= Amilcar Ferreira =

Paraguayan economist and politician (born 1971)

Amilcar Ferreira Acosta (born May 9, 1971) is a Paraguayan economist and politician. He is a member of the Encuentro Nacional party in Paraguay. Ferreira was a candidate for senator in 2022.

==Early life==
He was born in Yuty, Caazapá. He studied at the Universidad Nacional de Asuncion and the Organization of American States. He graduated with a master's degree in business administration from the INCAE Business School.

==Professional life==
He has a consulting firm, named Consultora SEI-Soluciones Empresariales Inteligentes.

===Economist===
As an economist, he has had his opinion on several economy subjects published. For example, he thinks that Paraguay's middle-class does not have a unique definition.

In 2016, he was of the opinion that Venezuela had a legitimate claim over some payments that Paraguay owed Venezuela's government-owned petrol company, PDVSA.

Other subjects that he has touched upon publicly as an economist are the ongoing situation involving Petropar, a Paraguayan petrol company, and their buying oil at cheaper prices: "I hope they (the sellers) are not lying to Petropar's president", he expressed in September 2023.

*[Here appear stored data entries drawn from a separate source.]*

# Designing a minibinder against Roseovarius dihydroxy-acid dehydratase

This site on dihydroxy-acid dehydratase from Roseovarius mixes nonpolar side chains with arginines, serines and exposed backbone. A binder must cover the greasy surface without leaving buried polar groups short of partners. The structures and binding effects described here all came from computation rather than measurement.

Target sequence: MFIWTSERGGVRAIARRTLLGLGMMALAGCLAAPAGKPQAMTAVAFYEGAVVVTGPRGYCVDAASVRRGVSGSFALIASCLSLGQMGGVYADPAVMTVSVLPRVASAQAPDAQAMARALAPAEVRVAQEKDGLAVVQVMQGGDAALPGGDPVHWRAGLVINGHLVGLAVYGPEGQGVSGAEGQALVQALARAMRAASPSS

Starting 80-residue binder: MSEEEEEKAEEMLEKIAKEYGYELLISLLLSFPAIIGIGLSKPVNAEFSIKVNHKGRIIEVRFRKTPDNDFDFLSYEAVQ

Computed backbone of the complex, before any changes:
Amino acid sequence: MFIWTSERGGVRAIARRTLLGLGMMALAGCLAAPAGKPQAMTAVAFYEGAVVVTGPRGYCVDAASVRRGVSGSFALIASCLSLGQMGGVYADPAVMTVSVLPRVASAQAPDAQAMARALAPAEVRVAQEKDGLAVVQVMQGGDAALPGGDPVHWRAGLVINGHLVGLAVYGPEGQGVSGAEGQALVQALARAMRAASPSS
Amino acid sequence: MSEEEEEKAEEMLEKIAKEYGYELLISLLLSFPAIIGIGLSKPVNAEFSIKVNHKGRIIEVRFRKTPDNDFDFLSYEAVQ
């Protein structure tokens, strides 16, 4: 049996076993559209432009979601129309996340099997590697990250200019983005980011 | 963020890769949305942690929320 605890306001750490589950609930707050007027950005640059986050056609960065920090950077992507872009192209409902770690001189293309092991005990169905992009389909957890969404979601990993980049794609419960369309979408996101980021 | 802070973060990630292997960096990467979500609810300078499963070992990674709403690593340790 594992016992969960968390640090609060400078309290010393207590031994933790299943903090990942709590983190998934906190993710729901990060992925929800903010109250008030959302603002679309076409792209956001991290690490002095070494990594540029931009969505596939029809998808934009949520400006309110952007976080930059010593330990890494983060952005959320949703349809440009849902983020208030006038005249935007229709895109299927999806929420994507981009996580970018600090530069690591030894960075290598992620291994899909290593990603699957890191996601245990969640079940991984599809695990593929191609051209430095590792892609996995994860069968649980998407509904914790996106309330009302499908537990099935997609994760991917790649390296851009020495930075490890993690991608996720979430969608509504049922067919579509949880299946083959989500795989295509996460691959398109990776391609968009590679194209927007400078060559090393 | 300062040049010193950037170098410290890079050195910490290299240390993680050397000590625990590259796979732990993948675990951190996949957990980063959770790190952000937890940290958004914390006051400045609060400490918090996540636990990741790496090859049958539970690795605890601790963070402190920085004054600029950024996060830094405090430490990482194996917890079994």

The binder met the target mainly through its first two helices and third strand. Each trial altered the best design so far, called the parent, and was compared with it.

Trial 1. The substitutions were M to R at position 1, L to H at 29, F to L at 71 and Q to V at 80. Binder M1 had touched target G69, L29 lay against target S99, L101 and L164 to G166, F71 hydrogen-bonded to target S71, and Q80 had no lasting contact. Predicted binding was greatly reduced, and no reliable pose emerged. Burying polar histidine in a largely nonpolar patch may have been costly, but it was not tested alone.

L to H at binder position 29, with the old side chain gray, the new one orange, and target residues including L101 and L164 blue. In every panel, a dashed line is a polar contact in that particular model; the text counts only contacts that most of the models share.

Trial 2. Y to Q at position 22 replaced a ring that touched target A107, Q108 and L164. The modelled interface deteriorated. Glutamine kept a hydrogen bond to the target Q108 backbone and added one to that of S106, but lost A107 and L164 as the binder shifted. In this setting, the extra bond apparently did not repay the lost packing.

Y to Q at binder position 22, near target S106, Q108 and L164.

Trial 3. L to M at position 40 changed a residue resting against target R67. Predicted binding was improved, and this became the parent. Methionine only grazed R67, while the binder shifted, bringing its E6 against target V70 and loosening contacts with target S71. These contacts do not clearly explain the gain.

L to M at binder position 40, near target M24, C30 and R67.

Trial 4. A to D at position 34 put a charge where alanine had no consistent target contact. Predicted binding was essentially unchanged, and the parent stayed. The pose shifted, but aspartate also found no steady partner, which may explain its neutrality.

Ferreira has in the past been optimistic about Paraguay's economic future. His opinion about the country's economy for 2023 was a positive one, as he expected it to improve due to an increase in production in the South American country.

===Political career===
According to him, Ferreira was invited to a meeting by three politicians, Soledad Núňez, Fernando Camacho and Kattya González, to join their party and run for senator.

==Personal life==
Ferreira is married and has two kids.